• WORK TO COMPLETE:
When you reach the line in the data below that contains "How does it sit?", please start repeating lines exactly, and stop after the line that contains "Q: Any binding benefit from E32Q+A37Y?", repeating nothing else.

• DATASET RECORDS:
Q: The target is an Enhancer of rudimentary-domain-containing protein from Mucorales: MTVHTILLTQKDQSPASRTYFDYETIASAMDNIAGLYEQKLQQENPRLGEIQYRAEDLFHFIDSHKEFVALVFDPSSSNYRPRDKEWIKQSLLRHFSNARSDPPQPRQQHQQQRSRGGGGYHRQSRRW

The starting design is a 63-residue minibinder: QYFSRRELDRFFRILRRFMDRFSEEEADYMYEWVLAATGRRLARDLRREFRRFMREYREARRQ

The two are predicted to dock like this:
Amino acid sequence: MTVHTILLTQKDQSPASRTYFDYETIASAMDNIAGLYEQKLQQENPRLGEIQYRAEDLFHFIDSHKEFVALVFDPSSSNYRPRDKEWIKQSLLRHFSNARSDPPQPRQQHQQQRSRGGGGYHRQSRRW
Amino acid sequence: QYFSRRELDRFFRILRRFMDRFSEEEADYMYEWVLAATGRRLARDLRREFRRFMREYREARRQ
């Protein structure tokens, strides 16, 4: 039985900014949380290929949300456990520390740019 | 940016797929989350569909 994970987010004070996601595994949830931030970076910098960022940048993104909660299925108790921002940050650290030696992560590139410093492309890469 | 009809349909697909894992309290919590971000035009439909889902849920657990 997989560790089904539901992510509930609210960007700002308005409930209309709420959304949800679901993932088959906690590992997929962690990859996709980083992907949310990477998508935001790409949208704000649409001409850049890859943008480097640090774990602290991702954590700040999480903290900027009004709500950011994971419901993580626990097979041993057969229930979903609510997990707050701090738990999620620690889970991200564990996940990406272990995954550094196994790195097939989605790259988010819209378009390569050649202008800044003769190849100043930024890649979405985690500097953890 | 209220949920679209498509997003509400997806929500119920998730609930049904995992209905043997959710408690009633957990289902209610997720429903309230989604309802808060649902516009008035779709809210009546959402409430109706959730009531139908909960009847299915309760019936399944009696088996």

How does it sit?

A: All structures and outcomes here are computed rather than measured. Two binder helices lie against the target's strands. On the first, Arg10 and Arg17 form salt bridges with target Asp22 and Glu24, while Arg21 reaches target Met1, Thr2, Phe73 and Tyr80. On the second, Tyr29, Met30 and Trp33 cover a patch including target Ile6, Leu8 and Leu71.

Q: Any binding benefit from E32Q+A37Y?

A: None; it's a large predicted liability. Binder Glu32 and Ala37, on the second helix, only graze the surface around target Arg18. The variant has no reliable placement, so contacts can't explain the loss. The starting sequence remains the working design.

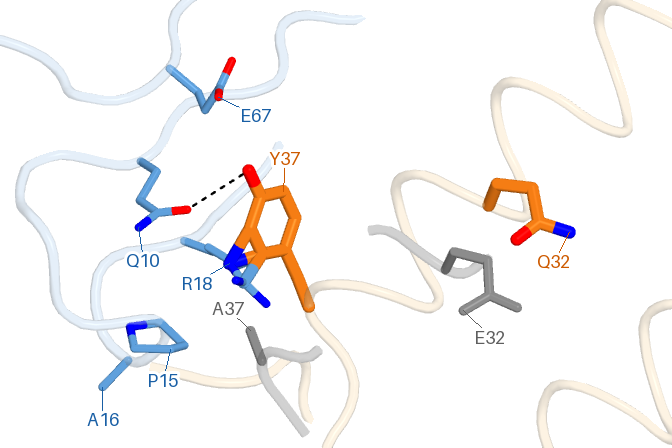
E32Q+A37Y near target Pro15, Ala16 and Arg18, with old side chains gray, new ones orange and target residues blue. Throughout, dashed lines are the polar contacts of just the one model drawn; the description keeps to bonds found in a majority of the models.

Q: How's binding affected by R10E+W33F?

• ANSWER AREA:
How does it sit?

A: All structures and outcomes here are computed rather than measured. Two binder helices lie against the target's strands. On the first, Arg10 and Arg17 form salt bridges with target Asp22 and Glu24, while Arg21 reaches target Met1, Thr2, Phe73 and Tyr80. On the second, Tyr29, Met30 and Trp33 cover a patch including target Ile6, Leu8 and Leu71.

Q: Any binding benefit from E32Q+A37Y?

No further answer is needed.